Antibodies to HIP also display
staining patterns on intact RL95 cells that are consistent with those
of cell surface components, e.g. enrichment at cell
peripheries and regions of cell-cell contact. Similar patterns of
immunoreactivity with anti-HIP are detected on human trophoblastic and
breast cancer cell lines. ()Furthermore, these same
antibodies specifically aggregate RL95 cells in suspension, a property
expected for antibodies reacting with epitopes displayed on the cell
surface. Experiments with an impermeant chemical cross-linking reagents
destroyed antibody reactivity with HIP, but larger cell associated
bands were not observed.
Thus, while in one sense these
experiments suggest a cell surface disposition of the protein, the
apparent destruction of the epitope confuses interpretation.
Collectively, these data strongly argue that at least a fraction of the
population of HIP is displayed on RL95 cell surfaces where these
proteins may directly participate in HP/HS binding.

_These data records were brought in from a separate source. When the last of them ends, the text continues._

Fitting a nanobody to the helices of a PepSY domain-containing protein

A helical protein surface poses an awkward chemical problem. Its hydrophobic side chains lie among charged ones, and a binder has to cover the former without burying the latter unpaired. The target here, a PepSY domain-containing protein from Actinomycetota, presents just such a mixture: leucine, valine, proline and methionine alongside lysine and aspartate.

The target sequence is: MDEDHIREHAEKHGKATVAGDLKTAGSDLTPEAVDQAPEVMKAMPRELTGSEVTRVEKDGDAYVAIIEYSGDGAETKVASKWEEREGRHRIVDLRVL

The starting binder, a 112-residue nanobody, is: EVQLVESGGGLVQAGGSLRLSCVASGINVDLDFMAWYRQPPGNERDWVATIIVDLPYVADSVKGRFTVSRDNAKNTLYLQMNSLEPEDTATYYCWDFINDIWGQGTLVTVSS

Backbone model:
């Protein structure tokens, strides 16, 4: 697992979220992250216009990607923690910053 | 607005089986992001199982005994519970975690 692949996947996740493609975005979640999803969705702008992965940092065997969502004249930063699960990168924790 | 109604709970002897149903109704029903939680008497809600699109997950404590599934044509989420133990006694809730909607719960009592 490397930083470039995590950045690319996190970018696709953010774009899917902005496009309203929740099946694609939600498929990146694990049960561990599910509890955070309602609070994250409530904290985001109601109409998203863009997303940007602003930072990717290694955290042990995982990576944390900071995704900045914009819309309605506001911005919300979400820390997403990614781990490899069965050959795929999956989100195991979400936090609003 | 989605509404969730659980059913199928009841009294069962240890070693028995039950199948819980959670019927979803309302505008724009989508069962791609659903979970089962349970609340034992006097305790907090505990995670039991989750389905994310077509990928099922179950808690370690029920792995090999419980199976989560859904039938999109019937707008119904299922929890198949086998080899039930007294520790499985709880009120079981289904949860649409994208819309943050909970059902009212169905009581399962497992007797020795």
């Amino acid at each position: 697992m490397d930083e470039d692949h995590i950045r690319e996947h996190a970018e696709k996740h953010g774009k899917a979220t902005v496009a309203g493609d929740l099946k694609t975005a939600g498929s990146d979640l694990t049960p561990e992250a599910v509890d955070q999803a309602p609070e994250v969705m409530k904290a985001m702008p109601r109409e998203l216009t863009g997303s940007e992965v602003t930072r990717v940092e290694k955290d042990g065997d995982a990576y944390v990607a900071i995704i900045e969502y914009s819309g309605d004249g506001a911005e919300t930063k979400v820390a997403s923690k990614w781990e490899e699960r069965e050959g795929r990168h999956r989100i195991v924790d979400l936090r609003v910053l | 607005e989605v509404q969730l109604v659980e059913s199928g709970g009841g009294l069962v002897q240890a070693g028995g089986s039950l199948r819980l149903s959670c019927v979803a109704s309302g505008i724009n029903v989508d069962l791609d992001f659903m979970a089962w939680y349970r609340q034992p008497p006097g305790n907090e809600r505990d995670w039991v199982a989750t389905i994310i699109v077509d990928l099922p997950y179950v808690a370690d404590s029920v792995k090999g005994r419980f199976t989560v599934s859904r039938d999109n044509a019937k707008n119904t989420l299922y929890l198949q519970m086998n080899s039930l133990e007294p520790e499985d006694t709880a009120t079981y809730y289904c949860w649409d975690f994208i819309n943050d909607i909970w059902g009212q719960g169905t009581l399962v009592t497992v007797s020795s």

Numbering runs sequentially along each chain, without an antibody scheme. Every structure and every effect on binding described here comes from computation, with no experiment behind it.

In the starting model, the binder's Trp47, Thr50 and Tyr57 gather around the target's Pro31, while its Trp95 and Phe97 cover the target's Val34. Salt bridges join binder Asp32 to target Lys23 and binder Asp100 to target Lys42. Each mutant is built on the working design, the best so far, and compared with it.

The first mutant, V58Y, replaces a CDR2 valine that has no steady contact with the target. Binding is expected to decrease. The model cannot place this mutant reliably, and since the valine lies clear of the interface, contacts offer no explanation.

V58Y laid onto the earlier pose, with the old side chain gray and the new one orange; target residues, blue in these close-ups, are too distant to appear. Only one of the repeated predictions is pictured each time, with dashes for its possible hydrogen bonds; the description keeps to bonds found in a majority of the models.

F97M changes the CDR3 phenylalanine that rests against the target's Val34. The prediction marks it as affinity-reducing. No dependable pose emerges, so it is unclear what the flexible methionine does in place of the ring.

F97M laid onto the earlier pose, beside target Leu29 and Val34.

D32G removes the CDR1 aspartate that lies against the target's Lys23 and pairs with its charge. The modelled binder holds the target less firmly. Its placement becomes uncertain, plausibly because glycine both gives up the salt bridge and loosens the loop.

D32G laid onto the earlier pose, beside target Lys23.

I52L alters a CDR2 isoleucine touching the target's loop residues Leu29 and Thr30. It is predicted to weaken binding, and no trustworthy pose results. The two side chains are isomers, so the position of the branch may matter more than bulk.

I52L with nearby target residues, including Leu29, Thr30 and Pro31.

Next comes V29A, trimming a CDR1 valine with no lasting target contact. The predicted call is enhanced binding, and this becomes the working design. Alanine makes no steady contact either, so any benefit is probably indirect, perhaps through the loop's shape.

HIP is detected in several human uterine epithelial cell lines and in human endometrium by Western blotting of total protein extracts. Moreover, anti-HIP strongly reacts with uterine epithelial cells in sections of human endometrium through post-ovulatory day 7 of the cycle. By post-ovulatory day 13, HIP is also detected in the predecidual cells of the uterine stroma. The HSPG, perlecan, is expressed by human decidual cells(26) . It is possible that HS chains of perlecan also serve as ligands for HIP in basal lamina and in the decidual extracellular matrix. In any event, these observations indicate that HIP is expressed by normal human endometrium. Potential functions could involve binding to basal lamina or intercellular HSPGs expressed by uterine epithelia or HSPGs expressed by blastocysts during implantation. The antibody described in the present studies does not react with mouse uterine components either by immunostaining or Western blotting. Current efforts are being placed toward generating probes to the mouse homologue so that the physiological role of this protein in the uterus can be more rigorously examined by molecular genetic approaches.